## Assignment:
Pull every line from the records that has the word "numbered" in it.

[Records from a data collection]
+---+
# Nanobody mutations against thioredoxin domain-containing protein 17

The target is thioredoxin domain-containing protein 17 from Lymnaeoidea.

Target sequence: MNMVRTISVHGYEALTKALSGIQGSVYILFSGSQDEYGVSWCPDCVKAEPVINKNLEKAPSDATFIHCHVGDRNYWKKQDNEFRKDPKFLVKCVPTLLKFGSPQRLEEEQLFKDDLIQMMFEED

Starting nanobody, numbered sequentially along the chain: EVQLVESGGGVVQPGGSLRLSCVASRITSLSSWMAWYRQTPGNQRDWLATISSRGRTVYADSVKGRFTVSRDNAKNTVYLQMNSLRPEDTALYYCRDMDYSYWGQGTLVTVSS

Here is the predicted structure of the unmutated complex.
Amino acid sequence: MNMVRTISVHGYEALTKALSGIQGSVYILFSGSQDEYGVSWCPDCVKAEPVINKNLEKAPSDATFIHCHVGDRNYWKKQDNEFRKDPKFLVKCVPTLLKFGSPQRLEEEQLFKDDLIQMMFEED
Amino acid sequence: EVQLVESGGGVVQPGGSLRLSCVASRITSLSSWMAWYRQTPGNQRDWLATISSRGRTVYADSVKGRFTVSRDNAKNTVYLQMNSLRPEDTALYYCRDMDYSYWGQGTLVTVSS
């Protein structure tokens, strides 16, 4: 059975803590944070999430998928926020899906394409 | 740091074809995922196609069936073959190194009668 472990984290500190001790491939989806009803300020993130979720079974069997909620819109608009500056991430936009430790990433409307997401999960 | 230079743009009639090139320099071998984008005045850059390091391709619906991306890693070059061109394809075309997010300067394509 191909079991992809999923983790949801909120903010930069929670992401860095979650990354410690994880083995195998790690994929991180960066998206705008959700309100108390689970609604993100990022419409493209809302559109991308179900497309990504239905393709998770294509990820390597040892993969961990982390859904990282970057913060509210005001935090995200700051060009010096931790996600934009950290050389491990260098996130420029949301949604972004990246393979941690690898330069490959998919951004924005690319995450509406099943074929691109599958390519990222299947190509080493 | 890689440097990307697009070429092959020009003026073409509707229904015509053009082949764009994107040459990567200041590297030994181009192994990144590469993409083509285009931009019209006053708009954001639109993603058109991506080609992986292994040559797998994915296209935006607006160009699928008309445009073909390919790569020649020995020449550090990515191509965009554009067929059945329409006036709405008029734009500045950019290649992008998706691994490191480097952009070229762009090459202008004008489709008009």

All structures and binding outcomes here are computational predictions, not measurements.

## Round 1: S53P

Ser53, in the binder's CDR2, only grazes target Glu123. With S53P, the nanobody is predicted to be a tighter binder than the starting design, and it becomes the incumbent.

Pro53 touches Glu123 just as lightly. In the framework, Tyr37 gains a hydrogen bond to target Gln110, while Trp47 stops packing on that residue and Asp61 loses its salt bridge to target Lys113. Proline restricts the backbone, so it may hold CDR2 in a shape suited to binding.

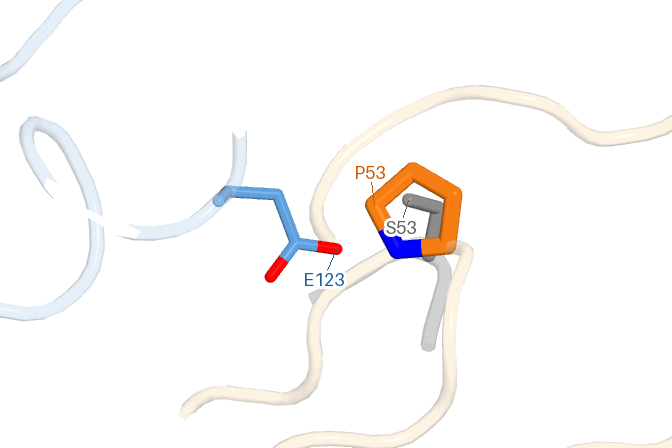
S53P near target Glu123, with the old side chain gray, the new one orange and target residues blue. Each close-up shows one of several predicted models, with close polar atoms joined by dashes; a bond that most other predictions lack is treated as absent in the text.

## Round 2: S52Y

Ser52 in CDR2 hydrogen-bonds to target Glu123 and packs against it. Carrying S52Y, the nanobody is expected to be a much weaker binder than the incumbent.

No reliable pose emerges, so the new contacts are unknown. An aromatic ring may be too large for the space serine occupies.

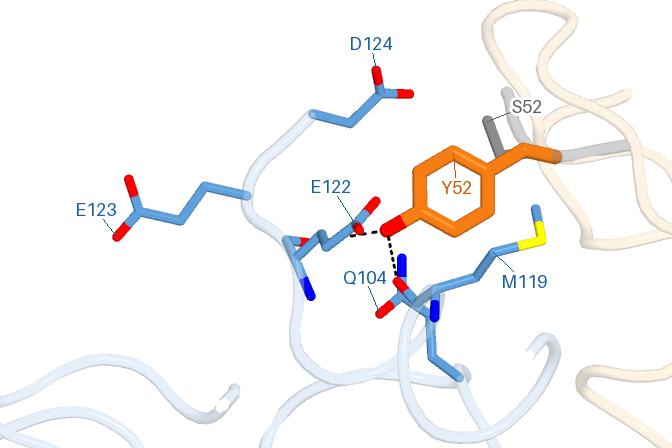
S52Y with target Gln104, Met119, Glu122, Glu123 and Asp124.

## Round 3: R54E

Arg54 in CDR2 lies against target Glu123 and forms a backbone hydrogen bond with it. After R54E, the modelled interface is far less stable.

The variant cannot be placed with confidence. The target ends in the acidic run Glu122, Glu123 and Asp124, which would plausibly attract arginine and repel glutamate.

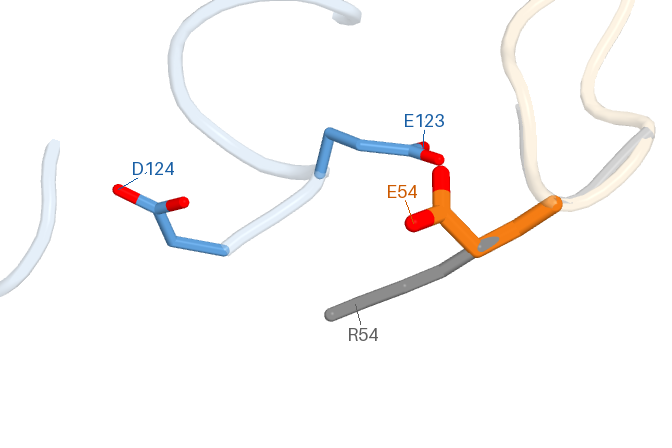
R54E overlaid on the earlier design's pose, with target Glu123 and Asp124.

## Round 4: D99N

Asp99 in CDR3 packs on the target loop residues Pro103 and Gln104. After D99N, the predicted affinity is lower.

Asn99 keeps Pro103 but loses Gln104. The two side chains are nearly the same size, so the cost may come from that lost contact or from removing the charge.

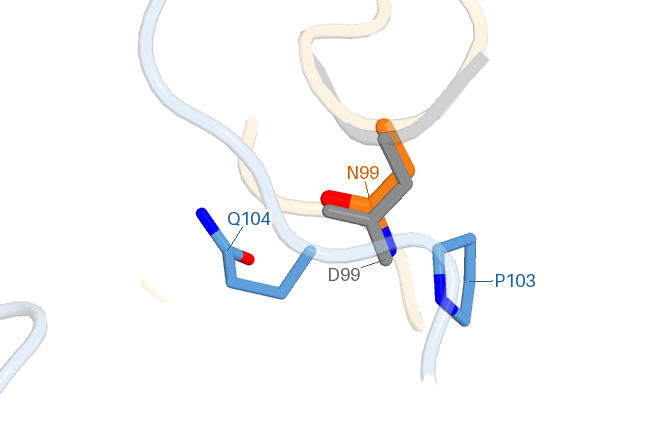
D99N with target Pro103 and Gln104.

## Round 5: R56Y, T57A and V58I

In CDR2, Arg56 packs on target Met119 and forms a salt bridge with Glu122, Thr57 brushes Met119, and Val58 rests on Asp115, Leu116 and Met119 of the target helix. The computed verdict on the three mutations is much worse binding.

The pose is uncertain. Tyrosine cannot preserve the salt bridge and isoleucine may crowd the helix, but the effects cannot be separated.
+---+
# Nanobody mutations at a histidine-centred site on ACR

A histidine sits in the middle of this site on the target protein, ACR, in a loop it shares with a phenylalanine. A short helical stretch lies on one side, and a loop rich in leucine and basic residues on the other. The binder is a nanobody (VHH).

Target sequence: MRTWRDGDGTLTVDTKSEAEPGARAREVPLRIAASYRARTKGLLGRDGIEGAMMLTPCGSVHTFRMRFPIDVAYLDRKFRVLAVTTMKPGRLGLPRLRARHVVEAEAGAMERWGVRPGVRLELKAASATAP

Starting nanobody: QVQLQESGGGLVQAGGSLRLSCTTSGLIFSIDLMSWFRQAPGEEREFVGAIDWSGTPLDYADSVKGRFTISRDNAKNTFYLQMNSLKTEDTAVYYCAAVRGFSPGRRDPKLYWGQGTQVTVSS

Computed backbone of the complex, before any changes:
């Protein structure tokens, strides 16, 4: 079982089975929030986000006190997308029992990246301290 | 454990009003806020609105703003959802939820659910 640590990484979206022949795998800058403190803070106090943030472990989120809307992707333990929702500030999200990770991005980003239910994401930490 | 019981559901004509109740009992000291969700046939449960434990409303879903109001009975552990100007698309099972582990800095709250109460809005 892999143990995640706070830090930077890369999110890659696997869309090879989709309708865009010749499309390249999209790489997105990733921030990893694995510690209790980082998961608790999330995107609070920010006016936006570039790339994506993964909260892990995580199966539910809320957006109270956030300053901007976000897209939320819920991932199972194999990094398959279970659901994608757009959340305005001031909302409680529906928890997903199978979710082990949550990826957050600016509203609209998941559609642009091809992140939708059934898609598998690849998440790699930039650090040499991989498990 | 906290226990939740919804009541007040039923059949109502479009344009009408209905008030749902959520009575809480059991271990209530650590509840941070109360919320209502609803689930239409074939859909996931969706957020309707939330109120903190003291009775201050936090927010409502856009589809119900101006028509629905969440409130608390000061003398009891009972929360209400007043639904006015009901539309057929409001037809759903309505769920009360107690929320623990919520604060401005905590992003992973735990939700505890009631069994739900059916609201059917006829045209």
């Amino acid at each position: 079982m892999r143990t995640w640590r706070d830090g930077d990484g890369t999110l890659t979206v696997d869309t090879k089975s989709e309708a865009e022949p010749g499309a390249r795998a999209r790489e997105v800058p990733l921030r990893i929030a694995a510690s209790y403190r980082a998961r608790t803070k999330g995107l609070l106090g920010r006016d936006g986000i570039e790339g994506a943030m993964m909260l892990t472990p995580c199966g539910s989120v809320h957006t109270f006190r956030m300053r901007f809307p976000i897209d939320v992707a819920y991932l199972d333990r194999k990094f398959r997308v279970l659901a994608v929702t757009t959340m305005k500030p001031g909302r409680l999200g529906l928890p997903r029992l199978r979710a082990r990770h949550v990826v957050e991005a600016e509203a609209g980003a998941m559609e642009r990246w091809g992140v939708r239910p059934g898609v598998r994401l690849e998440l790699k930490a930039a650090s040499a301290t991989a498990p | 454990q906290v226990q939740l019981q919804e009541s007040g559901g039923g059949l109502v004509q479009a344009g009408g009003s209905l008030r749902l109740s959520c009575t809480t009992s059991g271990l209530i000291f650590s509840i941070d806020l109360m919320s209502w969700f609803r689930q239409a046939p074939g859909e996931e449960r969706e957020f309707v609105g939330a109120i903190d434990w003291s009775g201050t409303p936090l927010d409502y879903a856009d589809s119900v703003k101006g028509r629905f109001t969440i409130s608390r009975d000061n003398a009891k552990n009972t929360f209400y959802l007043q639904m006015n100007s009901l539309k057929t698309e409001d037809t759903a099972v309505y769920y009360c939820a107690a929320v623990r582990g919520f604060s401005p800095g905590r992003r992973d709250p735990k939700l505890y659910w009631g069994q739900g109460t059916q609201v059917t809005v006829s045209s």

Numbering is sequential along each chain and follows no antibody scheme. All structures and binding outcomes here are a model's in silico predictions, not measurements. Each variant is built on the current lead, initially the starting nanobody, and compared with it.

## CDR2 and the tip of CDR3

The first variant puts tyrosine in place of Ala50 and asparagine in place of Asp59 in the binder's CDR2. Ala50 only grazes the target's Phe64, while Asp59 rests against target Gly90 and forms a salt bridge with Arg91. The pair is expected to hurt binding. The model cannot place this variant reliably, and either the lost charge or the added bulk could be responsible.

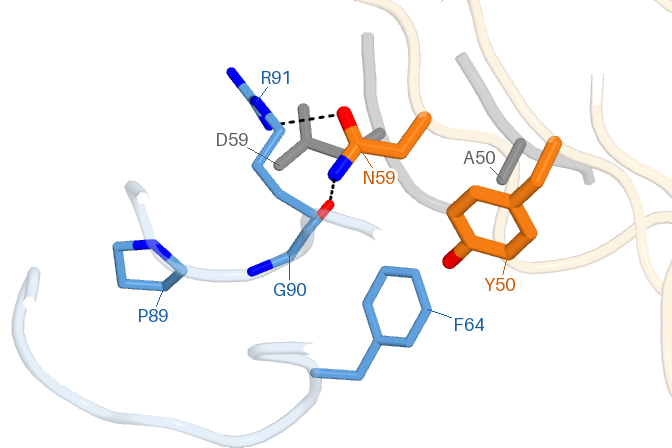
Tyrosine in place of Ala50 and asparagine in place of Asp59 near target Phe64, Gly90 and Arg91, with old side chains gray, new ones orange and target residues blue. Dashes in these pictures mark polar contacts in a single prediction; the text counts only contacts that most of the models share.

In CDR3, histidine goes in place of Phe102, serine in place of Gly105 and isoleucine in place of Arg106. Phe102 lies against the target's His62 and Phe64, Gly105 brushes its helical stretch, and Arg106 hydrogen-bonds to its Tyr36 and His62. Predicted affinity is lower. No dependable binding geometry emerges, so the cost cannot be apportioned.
+---+
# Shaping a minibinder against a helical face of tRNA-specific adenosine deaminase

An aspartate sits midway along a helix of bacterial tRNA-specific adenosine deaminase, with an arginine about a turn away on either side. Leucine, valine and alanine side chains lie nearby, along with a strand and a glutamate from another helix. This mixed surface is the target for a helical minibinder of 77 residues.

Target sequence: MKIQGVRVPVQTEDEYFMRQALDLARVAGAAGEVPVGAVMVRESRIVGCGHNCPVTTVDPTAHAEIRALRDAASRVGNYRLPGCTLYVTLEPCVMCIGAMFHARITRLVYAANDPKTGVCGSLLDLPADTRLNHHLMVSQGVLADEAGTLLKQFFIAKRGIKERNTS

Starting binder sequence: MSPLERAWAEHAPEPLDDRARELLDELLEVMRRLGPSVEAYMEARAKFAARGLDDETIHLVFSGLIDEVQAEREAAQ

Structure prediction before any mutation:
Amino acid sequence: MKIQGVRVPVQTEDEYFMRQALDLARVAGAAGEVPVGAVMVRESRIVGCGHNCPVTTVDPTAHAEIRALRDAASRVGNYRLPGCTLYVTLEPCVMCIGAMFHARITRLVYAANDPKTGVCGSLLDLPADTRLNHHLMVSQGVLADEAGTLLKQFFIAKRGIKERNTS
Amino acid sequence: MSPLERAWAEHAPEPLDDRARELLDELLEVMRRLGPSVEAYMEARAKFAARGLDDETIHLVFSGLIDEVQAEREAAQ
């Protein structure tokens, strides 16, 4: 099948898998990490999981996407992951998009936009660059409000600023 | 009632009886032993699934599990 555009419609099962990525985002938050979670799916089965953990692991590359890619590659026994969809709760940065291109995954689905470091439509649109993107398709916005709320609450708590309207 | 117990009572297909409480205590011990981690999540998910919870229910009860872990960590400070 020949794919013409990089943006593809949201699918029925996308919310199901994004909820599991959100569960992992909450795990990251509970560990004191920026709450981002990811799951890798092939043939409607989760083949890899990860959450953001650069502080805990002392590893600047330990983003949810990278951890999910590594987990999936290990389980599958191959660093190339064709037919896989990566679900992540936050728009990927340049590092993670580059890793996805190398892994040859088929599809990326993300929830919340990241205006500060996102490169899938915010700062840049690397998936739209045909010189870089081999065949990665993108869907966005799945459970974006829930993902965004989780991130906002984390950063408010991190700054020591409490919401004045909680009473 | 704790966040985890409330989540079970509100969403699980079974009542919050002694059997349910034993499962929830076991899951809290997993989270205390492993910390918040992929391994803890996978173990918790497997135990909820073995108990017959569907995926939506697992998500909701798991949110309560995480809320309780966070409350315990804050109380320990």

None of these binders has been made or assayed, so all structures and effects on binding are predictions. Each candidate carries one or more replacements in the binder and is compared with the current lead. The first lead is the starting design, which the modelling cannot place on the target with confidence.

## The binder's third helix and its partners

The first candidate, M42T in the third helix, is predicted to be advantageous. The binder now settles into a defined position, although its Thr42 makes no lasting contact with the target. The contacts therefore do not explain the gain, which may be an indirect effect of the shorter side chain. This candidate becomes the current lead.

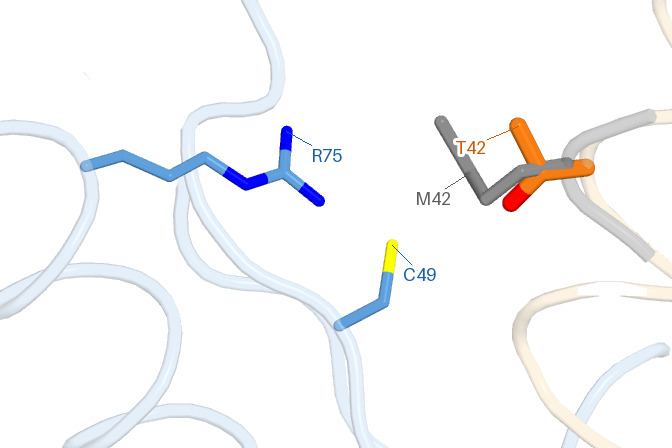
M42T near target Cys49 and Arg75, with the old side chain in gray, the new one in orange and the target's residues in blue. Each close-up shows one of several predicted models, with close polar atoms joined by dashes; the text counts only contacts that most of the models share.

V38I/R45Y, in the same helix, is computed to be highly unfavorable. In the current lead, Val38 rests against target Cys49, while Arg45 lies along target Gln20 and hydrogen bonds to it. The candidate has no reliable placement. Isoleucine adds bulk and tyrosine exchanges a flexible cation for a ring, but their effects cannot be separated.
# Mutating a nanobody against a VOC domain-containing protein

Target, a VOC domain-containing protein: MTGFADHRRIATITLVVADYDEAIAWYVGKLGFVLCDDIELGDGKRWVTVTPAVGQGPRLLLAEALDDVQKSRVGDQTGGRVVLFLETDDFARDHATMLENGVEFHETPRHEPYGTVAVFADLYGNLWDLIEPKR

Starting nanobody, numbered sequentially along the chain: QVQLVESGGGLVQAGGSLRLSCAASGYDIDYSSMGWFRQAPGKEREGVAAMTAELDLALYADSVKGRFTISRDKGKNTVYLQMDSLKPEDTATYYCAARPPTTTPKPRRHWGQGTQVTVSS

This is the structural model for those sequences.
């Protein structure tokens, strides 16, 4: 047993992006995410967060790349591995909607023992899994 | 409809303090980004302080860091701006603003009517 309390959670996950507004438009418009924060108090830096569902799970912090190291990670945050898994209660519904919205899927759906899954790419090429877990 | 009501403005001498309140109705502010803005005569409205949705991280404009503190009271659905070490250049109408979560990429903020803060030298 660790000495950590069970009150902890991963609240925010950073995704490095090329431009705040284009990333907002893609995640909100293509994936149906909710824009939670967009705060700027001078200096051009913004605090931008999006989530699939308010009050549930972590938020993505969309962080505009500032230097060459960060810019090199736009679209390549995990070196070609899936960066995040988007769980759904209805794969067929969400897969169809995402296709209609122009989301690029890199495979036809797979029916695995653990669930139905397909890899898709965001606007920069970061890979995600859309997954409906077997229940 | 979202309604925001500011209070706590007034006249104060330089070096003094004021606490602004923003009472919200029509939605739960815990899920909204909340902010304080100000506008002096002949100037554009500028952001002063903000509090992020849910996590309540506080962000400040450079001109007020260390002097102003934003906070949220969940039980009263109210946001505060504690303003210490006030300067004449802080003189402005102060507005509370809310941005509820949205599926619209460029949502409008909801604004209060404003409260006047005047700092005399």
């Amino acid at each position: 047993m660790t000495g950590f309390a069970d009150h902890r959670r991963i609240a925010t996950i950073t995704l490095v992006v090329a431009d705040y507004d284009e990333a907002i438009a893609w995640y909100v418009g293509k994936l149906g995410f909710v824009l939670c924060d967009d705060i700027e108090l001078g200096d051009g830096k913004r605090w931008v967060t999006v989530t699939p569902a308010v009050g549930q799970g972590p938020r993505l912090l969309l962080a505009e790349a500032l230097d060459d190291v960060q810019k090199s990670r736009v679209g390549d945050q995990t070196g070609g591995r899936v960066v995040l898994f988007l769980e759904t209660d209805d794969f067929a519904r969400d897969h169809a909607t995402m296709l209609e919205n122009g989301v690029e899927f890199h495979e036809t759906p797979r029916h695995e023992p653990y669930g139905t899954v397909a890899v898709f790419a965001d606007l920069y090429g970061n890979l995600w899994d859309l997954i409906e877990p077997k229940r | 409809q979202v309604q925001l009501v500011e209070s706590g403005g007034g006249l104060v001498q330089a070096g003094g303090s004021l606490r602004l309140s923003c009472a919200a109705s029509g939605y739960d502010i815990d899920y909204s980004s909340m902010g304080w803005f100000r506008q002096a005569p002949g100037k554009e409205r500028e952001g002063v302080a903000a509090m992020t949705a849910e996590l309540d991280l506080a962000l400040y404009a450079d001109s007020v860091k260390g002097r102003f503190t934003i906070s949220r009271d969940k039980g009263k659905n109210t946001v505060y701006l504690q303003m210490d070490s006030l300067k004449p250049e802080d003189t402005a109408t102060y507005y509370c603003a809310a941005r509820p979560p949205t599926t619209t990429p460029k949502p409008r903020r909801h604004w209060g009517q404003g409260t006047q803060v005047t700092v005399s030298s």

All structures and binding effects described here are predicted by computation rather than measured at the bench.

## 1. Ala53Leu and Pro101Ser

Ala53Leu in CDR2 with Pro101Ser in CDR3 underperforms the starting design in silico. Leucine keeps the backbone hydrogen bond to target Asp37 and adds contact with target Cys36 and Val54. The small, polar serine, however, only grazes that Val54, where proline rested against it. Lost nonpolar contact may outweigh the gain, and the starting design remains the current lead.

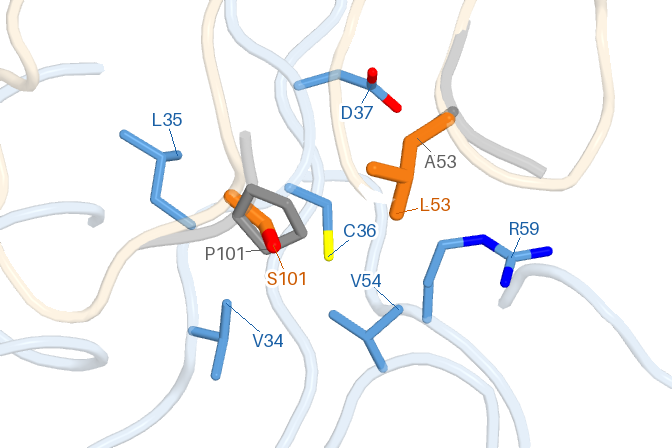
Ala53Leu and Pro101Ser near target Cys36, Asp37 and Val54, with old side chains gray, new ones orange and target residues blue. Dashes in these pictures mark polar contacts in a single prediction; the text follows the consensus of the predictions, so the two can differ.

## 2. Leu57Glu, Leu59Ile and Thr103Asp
+---+
## Expected output:
Starting nanobody, numbered sequentially along the chain: EVQLVESGGGVVQPGGSLRLSCVASRITSLSSWMAWYRQTPGNQRDWLATISSRGRTVYADSVKGRFTVSRDNAKNTVYLQMNSLRPEDTALYYCRDMDYSYWGQGTLVTVSS
Starting nanobody, numbered sequentially along the chain: QVQLVESGGGLVQAGGSLRLSCAASGYDIDYSSMGWFRQAPGKEREGVAAMTAELDLALYADSVKGRFTISRDKGKNTVYLQMDSLKPEDTATYYCAARPPTTTPKPRRHWGQGTQVTVSS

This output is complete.